Entries taken from a collection
§ §
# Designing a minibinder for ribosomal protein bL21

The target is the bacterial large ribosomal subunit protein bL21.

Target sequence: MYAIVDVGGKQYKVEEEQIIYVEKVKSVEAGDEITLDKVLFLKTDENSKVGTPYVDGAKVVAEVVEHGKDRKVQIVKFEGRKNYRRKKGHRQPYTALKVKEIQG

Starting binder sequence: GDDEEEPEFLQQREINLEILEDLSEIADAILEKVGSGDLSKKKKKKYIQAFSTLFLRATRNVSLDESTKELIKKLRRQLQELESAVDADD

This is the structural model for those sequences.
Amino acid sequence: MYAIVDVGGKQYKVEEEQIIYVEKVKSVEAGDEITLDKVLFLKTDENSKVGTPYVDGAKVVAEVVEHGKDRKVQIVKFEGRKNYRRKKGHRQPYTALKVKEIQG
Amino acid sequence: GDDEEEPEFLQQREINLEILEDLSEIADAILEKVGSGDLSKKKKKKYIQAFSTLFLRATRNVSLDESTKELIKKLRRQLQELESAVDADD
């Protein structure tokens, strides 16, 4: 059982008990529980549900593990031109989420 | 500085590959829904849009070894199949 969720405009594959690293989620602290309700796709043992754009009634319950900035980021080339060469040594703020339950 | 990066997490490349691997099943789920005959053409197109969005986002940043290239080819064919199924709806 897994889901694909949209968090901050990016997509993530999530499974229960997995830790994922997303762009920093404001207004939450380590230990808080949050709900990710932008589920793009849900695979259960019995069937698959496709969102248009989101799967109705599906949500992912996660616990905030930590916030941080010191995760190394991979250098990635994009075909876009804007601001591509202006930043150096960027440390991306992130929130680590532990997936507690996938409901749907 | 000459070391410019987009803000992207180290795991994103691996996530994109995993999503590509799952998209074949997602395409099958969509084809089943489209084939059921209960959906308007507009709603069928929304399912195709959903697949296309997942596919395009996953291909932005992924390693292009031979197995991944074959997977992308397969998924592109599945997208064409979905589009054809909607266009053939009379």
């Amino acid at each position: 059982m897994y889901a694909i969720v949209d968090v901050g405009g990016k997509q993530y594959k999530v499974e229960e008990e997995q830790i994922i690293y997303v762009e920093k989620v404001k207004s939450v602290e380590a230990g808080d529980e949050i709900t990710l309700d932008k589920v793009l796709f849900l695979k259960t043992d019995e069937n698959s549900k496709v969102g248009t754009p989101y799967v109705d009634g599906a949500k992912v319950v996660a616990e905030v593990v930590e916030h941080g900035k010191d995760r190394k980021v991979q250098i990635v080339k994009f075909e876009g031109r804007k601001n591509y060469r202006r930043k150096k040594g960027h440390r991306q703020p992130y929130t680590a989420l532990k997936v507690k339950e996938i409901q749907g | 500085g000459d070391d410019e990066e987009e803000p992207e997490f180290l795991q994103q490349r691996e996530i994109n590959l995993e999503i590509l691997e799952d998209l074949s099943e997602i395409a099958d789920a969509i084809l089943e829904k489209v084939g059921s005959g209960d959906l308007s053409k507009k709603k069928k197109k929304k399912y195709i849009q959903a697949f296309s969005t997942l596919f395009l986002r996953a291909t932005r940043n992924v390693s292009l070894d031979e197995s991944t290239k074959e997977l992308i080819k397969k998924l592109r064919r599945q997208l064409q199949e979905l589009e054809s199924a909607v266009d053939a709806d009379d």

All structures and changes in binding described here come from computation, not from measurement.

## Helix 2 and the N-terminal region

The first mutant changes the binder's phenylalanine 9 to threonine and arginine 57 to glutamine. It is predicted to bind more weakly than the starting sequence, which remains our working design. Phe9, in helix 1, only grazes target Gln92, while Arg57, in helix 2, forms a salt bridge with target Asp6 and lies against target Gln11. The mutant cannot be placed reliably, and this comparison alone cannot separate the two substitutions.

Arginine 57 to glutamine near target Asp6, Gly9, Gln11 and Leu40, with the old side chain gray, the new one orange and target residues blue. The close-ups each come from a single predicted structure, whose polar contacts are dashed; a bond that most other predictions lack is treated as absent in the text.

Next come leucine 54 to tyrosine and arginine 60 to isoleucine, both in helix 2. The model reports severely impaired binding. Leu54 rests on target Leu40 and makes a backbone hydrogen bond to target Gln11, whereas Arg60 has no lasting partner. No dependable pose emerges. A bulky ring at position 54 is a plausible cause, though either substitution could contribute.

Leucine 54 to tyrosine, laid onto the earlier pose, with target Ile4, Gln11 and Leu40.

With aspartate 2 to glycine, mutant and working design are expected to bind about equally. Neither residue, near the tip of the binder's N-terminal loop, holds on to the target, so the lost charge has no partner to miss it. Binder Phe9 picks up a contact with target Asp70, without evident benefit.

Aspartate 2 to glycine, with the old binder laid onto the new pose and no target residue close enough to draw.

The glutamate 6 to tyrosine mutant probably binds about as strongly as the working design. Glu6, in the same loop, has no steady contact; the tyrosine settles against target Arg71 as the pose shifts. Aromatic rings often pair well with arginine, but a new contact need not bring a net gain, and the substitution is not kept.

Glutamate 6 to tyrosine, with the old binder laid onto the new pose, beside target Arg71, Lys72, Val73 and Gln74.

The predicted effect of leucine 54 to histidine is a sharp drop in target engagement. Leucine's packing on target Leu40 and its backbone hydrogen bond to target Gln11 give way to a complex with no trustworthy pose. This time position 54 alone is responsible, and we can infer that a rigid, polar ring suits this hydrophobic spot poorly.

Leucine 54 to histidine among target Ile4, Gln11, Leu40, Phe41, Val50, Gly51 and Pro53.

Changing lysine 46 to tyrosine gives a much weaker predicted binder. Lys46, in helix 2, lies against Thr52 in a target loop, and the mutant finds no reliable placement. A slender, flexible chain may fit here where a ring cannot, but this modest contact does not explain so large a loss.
§ §
§ Exercise instructions: All of the data is to be written out again, word for word.

§ Answer space:
# Designing a minibinder for ribosomal protein bL21

The target is the bacterial large ribosomal subunit protein bL21.

Target sequence: MYAIVDVGGKQYKVEEEQIIYVEKVKSVEAGDEITLDKVLFLKTDENSKVGTPYVDGAKVVAEVVEHGKDRKVQIVKFEGRKNYRRKKGHRQPYTALKVKEIQG

Starting binder sequence: GDDEEEPEFLQQREINLEILEDLSEIADAILEKVGSGDLSKKKKKKYIQAFSTLFLRATRNVSLDESTKELIKKLRRQLQELESAVDADD

This is the structural model for those sequences.
Amino acid sequence: MYAIVDVGGKQYKVEEEQIIYVEKVKSVEAGDEITLDKVLFLKTDENSKVGTPYVDGAKVVAEVVEHGKDRKVQIVKFEGRKNYRRKKGHRQPYTALKVKEIQG
Amino acid sequence: GDDEEEPEFLQQREINLEILEDLSEIADAILEKVGSGDLSKKKKKKYIQAFSTLFLRATRNVSLDESTKELIKKLRRQLQELESAVDADD
């Protein structure tokens, strides 16, 4: 059982008990529980549900593990031109989420 | 500085590959829904849009070894199949 969720405009594959690293989620602290309700796709043992754009009634319950900035980021080339060469040594703020339950 | 990066997490490349691997099943789920005959053409197109969005986002940043290239080819064919199924709806 897994889901694909949209968090901050990016997509993530999530499974229960997995830790994922997303762009920093404001207004939450380590230990808080949050709900990710932008589920793009849900695979259960019995069937698959496709969102248009989101799967109705599906949500992912996660616990905030930590916030941080010191995760190394991979250098990635994009075909876009804007601001591509202006930043150096960027440390991306992130929130680590532990997936507690996938409901749907 | 000459070391410019987009803000992207180290795991994103691996996530994109995993999503590509799952998209074949997602395409099958969509084809089943489209084939059921209960959906308007507009709603069928929304399912195709959903697949296309997942596919395009996953291909932005992924390693292009031979197995991944074959997977992308397969998924592109599945997208064409979905589009054809909607266009053939009379």
């Amino acid at each position: 059982m897994y889901a694909i969720v949209d968090v901050g405009g990016k997509q993530y594959k999530v499974e229960e008990e997995q830790i994922i690293y997303v762009e920093k989620v404001k207004s939450v602290e380590a230990g808080d529980e949050i709900t990710l309700d932008k589920v793009l796709f849900l695979k259960t043992d019995e069937n698959s549900k496709v969102g248009t754009p989101y799967v109705d009634g599906a949500k992912v319950v996660a616990e905030v593990v930590e916030h941080g900035k010191d995760r190394k980021v991979q250098i990635v080339k994009f075909e876009g031109r804007k601001n591509y060469r202006r930043k150096k040594g960027h440390r991306q703020p992130y929130t680590a989420l532990k997936v507690k339950e996938i409901q749907g | 500085g000459d070391d410019e990066e987009e803000p992207e997490f180290l795991q994103q490349r691996e996530i994109n590959l995993e999503i590509l691997e799952d998209l074949s099943e997602i395409a099958d789920a969509i084809l089943e829904k489209v084939g059921s005959g209960d959906l308007s053409k507009k709603k069928k197109k929304k399912y195709i849009q959903a697949f296309s969005t997942l596919f395009l986002r996953a291909t932005r940043n992924v390693s292009l070894d031979e197995s991944t290239k074959e997977l992308i080819k397969k998924l592109r064919r599945q997208l064409q199949e979905l589009e054809s199924a909607v266009d053939a709806d009379d």

All structures and changes in binding described here come from computation, not from measurement.

## Helix 2 and the N-terminal region

The first mutant changes the binder's phenylalanine 9 to threonine and arginine 57 to glutamine. It is predicted to bind more weakly than the starting sequence, which remains our working design. Phe9, in helix 1, only grazes target Gln92, while Arg57, in helix 2, forms a salt bridge with target Asp6 and lies against target Gln11. The mutant cannot be placed reliably, and this comparison alone cannot separate the two substitutions.

Arginine 57 to glutamine near target Asp6, Gly9, Gln11 and Leu40, with the old side chain gray, the new one orange and target residues blue. The close-ups each come from a single predicted structure, whose polar contacts are dashed; a bond that most other predictions lack is treated as absent in the text.

Next come leucine 54 to tyrosine and arginine 60 to isoleucine, both in helix 2. The model reports severely impaired binding. Leu54 rests on target Leu40 and makes a backbone hydrogen bond to target Gln11, whereas Arg60 has no lasting partner. No dependable pose emerges. A bulky ring at position 54 is a plausible cause, though either substitution could contribute.

Leucine 54 to tyrosine, laid onto the earlier pose, with target Ile4, Gln11 and Leu40.

With aspartate 2 to glycine, mutant and working design are expected to bind about equally. Neither residue, near the tip of the binder's N-terminal loop, holds on to the target, so the lost charge has no partner to miss it. Binder Phe9 picks up a contact with target Asp70, without evident benefit.

Aspartate 2 to glycine, with the old binder laid onto the new pose and no target residue close enough to draw.

The glutamate 6 to tyrosine mutant probably binds about as strongly as the working design. Glu6, in the same loop, has no steady contact; the tyrosine settles against target Arg71 as the pose shifts. Aromatic rings often pair well with arginine, but a new contact need not bring a net gain, and the substitution is not kept.

Glutamate 6 to tyrosine, with the old binder laid onto the new pose, beside target Arg71, Lys72, Val73 and Gln74.

The predicted effect of leucine 54 to histidine is a sharp drop in target engagement. Leucine's packing on target Leu40 and its backbone hydrogen bond to target Gln11 give way to a complex with no trustworthy pose. This time position 54 alone is responsible, and we can infer that a rigid, polar ring suits this hydrophobic spot poorly.

Leucine 54 to histidine among target Ile4, Gln11, Leu40, Phe41, Val50, Gly51 and Pro53.

Changing lysine 46 to tyrosine gives a much weaker predicted binder. Lys46, in helix 2, lies against Thr52 in a target loop, and the mutant finds no reliable placement. A slender, flexible chain may fit here where a ring cannot, but this modest contact does not explain so large a loss.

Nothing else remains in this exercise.